A teeming New York City serves as the setting for the novel´s nimble storyline, a detective´s pursuit of the killer of a nefarious racketeer. While the novel contains elements of classic detective fiction-the hard-boiled protagonist, the seductive mistress, the portraits of corruption and perfidy-Harrison´s true concern is less the story itself and more the opportunity the story offers to take the reader on a tour of a dismal, broken world. Overpopulation has altered daily life in innumerable ways and Harrison is keenly interested in detailing the effects of this catastrophic human burden on all aspects of human relationships.

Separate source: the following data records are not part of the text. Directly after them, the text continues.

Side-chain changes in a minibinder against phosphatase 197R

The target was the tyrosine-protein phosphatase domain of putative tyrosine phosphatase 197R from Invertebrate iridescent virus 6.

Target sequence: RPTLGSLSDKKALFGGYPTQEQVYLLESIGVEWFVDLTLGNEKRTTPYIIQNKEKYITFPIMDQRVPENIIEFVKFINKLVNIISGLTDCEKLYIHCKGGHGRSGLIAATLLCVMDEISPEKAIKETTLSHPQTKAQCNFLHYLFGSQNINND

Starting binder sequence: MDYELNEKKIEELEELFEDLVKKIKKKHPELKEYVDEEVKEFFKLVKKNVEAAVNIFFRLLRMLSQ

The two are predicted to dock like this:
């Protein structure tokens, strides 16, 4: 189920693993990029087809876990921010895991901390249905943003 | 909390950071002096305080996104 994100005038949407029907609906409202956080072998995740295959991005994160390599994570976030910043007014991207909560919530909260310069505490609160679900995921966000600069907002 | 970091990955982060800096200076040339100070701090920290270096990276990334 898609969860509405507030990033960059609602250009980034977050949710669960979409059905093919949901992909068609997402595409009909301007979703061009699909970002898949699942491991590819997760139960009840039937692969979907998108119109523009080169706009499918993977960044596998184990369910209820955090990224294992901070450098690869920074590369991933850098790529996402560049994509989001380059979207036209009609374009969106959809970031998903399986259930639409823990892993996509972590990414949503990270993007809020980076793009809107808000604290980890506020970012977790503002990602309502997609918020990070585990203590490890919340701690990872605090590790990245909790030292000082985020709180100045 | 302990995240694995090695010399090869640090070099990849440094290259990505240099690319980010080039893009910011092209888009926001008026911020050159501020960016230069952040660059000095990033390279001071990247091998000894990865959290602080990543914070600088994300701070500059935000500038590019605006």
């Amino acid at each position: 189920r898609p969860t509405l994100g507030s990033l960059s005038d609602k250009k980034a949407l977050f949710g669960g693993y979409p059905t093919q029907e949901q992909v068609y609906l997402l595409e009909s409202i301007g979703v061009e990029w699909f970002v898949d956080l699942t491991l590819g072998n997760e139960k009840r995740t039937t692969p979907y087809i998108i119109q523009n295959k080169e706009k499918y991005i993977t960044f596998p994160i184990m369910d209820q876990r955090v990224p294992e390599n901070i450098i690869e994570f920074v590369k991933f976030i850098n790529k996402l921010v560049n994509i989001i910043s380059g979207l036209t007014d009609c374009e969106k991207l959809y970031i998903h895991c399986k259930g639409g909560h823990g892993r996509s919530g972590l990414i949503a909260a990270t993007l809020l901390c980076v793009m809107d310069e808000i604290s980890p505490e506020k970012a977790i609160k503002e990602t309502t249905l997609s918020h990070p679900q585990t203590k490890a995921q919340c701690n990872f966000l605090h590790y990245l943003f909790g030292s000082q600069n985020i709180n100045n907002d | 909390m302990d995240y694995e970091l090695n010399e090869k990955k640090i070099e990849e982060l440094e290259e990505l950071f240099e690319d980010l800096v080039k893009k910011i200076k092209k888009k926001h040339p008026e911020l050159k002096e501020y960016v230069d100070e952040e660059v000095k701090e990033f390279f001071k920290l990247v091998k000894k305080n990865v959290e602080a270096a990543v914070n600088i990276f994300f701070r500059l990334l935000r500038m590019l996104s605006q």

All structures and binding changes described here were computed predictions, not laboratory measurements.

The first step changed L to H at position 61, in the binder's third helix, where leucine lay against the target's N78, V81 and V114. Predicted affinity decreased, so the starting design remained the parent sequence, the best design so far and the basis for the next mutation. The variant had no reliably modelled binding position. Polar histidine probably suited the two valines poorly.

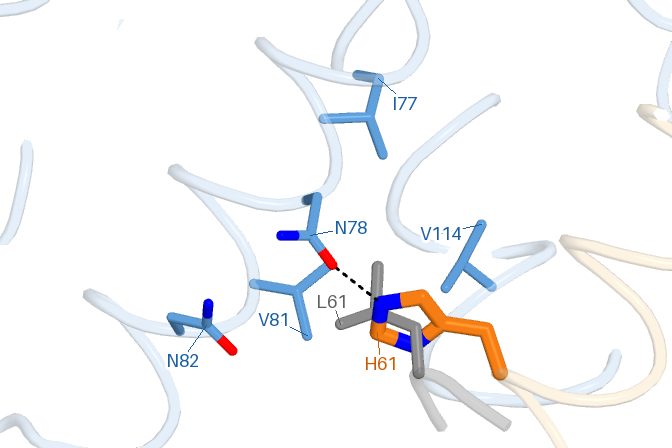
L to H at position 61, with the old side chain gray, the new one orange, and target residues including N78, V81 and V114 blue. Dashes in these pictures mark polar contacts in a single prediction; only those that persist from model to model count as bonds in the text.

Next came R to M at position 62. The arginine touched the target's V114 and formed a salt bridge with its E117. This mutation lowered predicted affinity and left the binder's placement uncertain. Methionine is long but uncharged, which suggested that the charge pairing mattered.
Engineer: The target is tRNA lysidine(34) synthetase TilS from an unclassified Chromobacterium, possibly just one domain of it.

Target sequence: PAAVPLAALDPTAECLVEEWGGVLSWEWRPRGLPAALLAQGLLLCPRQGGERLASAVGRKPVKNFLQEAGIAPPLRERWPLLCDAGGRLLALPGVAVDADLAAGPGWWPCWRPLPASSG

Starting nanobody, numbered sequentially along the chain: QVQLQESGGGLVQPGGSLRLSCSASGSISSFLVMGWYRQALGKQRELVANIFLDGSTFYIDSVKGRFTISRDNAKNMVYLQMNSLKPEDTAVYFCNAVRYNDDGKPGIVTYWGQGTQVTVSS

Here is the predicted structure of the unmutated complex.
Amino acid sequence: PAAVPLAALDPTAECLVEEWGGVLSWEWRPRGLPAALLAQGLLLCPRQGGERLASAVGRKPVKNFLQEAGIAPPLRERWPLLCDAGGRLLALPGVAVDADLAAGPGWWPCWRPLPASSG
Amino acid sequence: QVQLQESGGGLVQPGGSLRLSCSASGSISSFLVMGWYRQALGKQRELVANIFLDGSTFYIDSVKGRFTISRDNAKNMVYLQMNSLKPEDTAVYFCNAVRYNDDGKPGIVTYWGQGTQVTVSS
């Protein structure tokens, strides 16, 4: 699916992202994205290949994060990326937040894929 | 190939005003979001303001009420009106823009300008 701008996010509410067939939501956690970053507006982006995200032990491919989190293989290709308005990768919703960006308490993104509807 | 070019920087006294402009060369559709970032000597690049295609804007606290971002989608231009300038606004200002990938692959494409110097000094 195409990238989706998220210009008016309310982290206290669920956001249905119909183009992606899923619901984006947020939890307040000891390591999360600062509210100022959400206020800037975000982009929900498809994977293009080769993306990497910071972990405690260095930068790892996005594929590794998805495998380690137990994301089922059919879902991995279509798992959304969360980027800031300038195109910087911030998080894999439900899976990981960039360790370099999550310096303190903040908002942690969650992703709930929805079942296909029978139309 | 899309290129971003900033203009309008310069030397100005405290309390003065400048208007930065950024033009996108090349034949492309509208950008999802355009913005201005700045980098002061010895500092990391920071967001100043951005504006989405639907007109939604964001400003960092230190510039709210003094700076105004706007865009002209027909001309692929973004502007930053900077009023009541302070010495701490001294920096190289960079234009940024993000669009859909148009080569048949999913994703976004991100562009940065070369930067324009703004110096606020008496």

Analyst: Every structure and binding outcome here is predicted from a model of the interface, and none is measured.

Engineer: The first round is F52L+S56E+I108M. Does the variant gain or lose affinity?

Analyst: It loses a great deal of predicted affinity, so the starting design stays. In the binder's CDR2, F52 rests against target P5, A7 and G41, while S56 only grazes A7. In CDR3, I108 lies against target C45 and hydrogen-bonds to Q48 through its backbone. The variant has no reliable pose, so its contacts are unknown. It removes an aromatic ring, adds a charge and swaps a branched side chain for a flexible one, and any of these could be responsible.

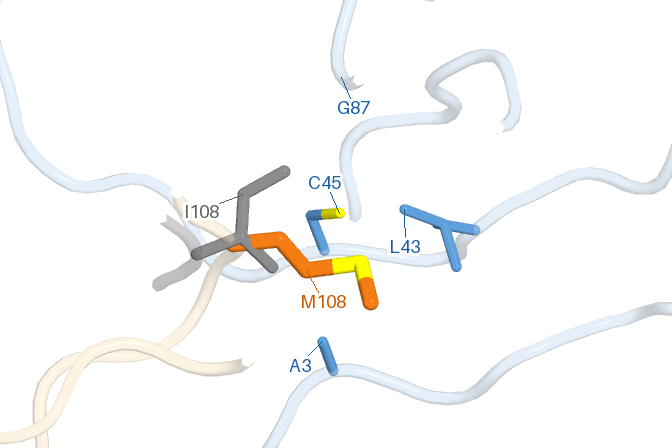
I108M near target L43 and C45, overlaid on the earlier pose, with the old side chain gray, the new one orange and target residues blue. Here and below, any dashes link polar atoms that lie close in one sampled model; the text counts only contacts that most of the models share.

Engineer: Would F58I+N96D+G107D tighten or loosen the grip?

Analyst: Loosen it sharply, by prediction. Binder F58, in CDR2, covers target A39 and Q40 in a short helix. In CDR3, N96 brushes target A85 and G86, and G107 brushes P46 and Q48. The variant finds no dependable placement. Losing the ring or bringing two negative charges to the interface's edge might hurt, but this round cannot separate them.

Movie lovers might recognize Make Room! Make Room! as the basis for the 1973 film, Soylent Green, which starred Charlton Heston. Although that film has become something of a cult classic, Harrison and other fans have taken issue with its interpretation of the novel. Concerned about audiences losing interest, the creators of the film made cannibalism, not overpopulation, the thematic focus. As a result, fans of the movie and critics alike will want to revisit the story in its original, un-bowdlerized form.